__Instructions to follow__:
Once the images are removed, set down everything else in the listing below exactly.

___

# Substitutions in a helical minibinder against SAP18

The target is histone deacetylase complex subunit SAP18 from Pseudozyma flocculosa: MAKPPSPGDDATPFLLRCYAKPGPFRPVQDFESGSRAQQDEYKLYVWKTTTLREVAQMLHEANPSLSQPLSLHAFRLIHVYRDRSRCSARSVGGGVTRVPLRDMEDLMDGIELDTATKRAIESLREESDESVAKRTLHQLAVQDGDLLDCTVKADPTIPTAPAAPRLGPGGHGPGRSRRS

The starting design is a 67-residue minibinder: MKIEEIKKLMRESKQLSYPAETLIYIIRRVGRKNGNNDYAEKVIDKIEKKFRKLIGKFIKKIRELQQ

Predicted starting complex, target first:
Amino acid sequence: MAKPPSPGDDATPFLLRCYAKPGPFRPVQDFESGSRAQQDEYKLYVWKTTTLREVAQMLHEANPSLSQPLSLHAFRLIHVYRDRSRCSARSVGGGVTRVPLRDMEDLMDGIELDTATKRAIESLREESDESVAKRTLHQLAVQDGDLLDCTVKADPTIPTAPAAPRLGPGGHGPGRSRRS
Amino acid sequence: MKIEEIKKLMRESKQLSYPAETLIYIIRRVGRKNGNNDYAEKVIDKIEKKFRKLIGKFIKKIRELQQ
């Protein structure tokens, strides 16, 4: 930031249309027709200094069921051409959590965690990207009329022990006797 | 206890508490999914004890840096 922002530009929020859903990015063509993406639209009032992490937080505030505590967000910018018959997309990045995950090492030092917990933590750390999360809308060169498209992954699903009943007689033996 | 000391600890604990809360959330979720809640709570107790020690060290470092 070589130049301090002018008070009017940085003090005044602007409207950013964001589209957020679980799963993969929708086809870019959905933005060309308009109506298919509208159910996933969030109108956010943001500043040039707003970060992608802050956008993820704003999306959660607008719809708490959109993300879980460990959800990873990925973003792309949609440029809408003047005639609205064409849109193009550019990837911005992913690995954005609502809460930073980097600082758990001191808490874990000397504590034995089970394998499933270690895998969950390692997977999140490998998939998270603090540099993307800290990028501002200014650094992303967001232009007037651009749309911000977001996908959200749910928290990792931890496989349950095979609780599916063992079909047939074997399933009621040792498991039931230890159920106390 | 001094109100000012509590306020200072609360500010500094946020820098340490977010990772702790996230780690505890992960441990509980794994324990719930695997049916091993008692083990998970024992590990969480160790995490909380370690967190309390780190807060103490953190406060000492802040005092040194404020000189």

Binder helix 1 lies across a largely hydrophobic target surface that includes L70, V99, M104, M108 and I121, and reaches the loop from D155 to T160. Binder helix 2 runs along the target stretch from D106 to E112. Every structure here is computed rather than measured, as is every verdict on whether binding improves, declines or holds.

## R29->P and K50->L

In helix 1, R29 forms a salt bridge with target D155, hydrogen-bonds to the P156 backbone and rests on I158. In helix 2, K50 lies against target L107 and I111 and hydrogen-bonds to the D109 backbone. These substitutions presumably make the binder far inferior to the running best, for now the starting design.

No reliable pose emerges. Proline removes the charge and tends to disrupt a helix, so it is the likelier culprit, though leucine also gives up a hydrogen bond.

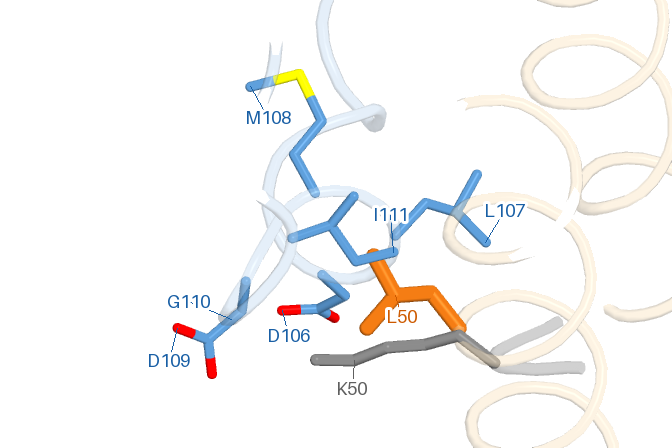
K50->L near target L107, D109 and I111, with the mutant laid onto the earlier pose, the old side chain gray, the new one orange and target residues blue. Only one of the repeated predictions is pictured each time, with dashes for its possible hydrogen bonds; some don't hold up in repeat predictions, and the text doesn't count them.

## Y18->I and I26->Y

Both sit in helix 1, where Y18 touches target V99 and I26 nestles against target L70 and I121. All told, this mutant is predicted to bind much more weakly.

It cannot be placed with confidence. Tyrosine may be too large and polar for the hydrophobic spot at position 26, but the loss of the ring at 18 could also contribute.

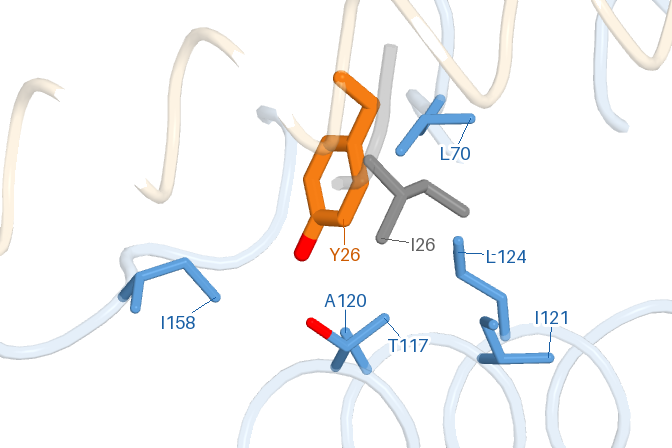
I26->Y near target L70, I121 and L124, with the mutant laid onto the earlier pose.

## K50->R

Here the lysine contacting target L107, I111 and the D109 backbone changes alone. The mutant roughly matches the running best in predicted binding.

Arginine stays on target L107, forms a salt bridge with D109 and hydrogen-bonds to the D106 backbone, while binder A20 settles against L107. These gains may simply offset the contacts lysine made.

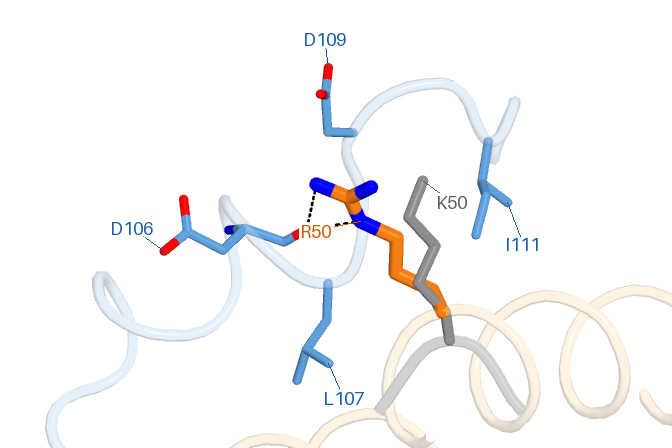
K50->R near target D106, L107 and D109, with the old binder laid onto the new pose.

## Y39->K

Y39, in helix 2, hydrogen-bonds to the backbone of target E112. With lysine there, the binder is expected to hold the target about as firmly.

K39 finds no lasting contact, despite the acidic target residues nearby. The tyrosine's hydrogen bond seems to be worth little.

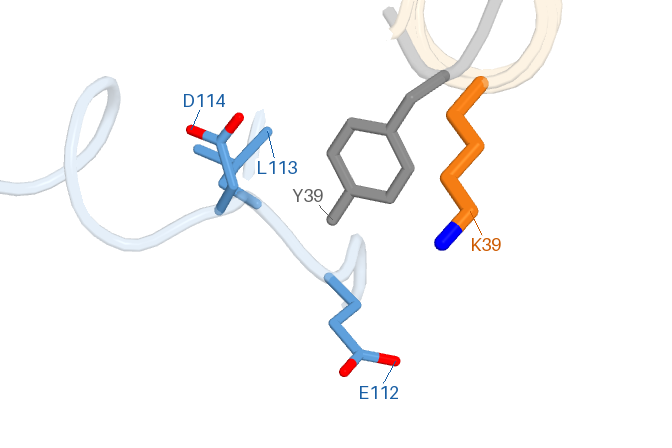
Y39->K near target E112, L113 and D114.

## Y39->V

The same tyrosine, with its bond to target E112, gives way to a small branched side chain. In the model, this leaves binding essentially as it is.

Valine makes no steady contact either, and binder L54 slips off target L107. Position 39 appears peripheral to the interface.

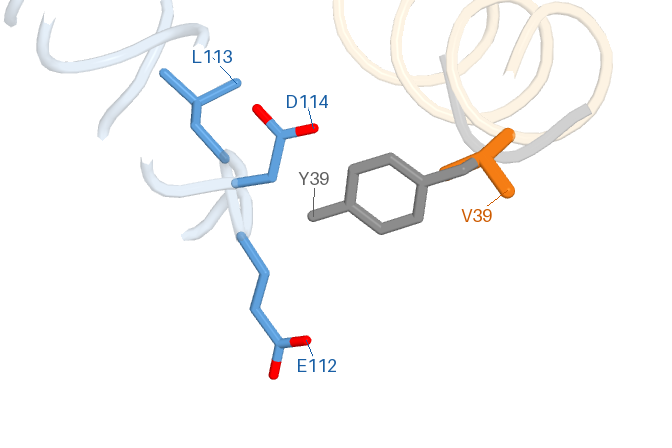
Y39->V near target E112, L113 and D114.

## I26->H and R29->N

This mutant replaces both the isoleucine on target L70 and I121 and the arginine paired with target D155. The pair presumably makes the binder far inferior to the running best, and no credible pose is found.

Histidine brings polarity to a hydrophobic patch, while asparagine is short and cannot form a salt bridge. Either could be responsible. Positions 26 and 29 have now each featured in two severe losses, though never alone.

___

__Solution for this exercise__:
# Substitutions in a helical minibinder against SAP18

The target is histone deacetylase complex subunit SAP18 from Pseudozyma flocculosa: MAKPPSPGDDATPFLLRCYAKPGPFRPVQDFESGSRAQQDEYKLYVWKTTTLREVAQMLHEANPSLSQPLSLHAFRLIHVYRDRSRCSARSVGGGVTRVPLRDMEDLMDGIELDTATKRAIESLREESDESVAKRTLHQLAVQDGDLLDCTVKADPTIPTAPAAPRLGPGGHGPGRSRRS

The starting design is a 67-residue minibinder: MKIEEIKKLMRESKQLSYPAETLIYIIRRVGRKNGNNDYAEKVIDKIEKKFRKLIGKFIKKIRELQQ

Predicted starting complex, target first:
Amino acid sequence: MAKPPSPGDDATPFLLRCYAKPGPFRPVQDFESGSRAQQDEYKLYVWKTTTLREVAQMLHEANPSLSQPLSLHAFRLIHVYRDRSRCSARSVGGGVTRVPLRDMEDLMDGIELDTATKRAIESLREESDESVAKRTLHQLAVQDGDLLDCTVKADPTIPTAPAAPRLGPGGHGPGRSRRS
Amino acid sequence: MKIEEIKKLMRESKQLSYPAETLIYIIRRVGRKNGNNDYAEKVIDKIEKKFRKLIGKFIKKIRELQQ
């Protein structure tokens, strides 16, 4: 930031249309027709200094069921051409959590965690990207009329022990006797 | 206890508490999914004890840096 922002530009929020859903990015063509993406639209009032992490937080505030505590967000910018018959997309990045995950090492030092917990933590750390999360809308060169498209992954699903009943007689033996 | 000391600890604990809360959330979720809640709570107790020690060290470092 070589130049301090002018008070009017940085003090005044602007409207950013964001589209957020679980799963993969929708086809870019959905933005060309308009109506298919509208159910996933969030109108956010943001500043040039707003970060992608802050956008993820704003999306959660607008719809708490959109993300879980460990959800990873990925973003792309949609440029809408003047005639609205064409849109193009550019990837911005992913690995954005609502809460930073980097600082758990001191808490874990000397504590034995089970394998499933270690895998969950390692997977999140490998998939998270603090540099993307800290990028501002200014650094992303967001232009007037651009749309911000977001996908959200749910928290990792931890496989349950095979609780599916063992079909047939074997399933009621040792498991039931230890159920106390 | 001094109100000012509590306020200072609360500010500094946020820098340490977010990772702790996230780690505890992960441990509980794994324990719930695997049916091993008692083990998970024992590990969480160790995490909380370690967190309390780190807060103490953190406060000492802040005092040194404020000189």

Binder helix 1 lies across a largely hydrophobic target surface that includes L70, V99, M104, M108 and I121, and reaches the loop from D155 to T160. Binder helix 2 runs along the target stretch from D106 to E112. Every structure here is computed rather than measured, as is every verdict on whether binding improves, declines or holds.

## R29->P and K50->L

In helix 1, R29 forms a salt bridge with target D155, hydrogen-bonds to the P156 backbone and rests on I158. In helix 2, K50 lies against target L107 and I111 and hydrogen-bonds to the D109 backbone. These substitutions presumably make the binder far inferior to the running best, for now the starting design.

No reliable pose emerges. Proline removes the charge and tends to disrupt a helix, so it is the likelier culprit, though leucine also gives up a hydrogen bond.

K50->L near target L107, D109 and I111, with the mutant laid onto the earlier pose, the old side chain gray, the new one orange and target residues blue. Only one of the repeated predictions is pictured each time, with dashes for its possible hydrogen bonds; some don't hold up in repeat predictions, and the text doesn't count them.

## Y18->I and I26->Y

Both sit in helix 1, where Y18 touches target V99 and I26 nestles against target L70 and I121. All told, this mutant is predicted to bind much more weakly.

It cannot be placed with confidence. Tyrosine may be too large and polar for the hydrophobic spot at position 26, but the loss of the ring at 18 could also contribute.

I26->Y near target L70, I121 and L124, with the mutant laid onto the earlier pose.

## K50->R

Here the lysine contacting target L107, I111 and the D109 backbone changes alone. The mutant roughly matches the running best in predicted binding.

Arginine stays on target L107, forms a salt bridge with D109 and hydrogen-bonds to the D106 backbone, while binder A20 settles against L107. These gains may simply offset the contacts lysine made.

K50->R near target D106, L107 and D109, with the old binder laid onto the new pose.

## Y39->K

Y39, in helix 2, hydrogen-bonds to the backbone of target E112. With lysine there, the binder is expected to hold the target about as firmly.

K39 finds no lasting contact, despite the acidic target residues nearby. The tyrosine's hydrogen bond seems to be worth little.

Y39->K near target E112, L113 and D114.

## Y39->V

The same tyrosine, with its bond to target E112, gives way to a small branched side chain. In the model, this leaves binding essentially as it is.

Valine makes no steady contact either, and binder L54 slips off target L107. Position 39 appears peripheral to the interface.

Y39->V near target E112, L113 and D114.

## I26->H and R29->N

This mutant replaces both the isoleucine on target L70 and I121 and the arginine paired with target D155. The pair presumably makes the binder far inferior to the running best, and no credible pose is found.

Histidine brings polarity to a hydrophobic patch, while asparagine is short and cannot form a salt bridge. Either could be responsible. Positions 26 and 29 have now each featured in two severe losses, though never alone.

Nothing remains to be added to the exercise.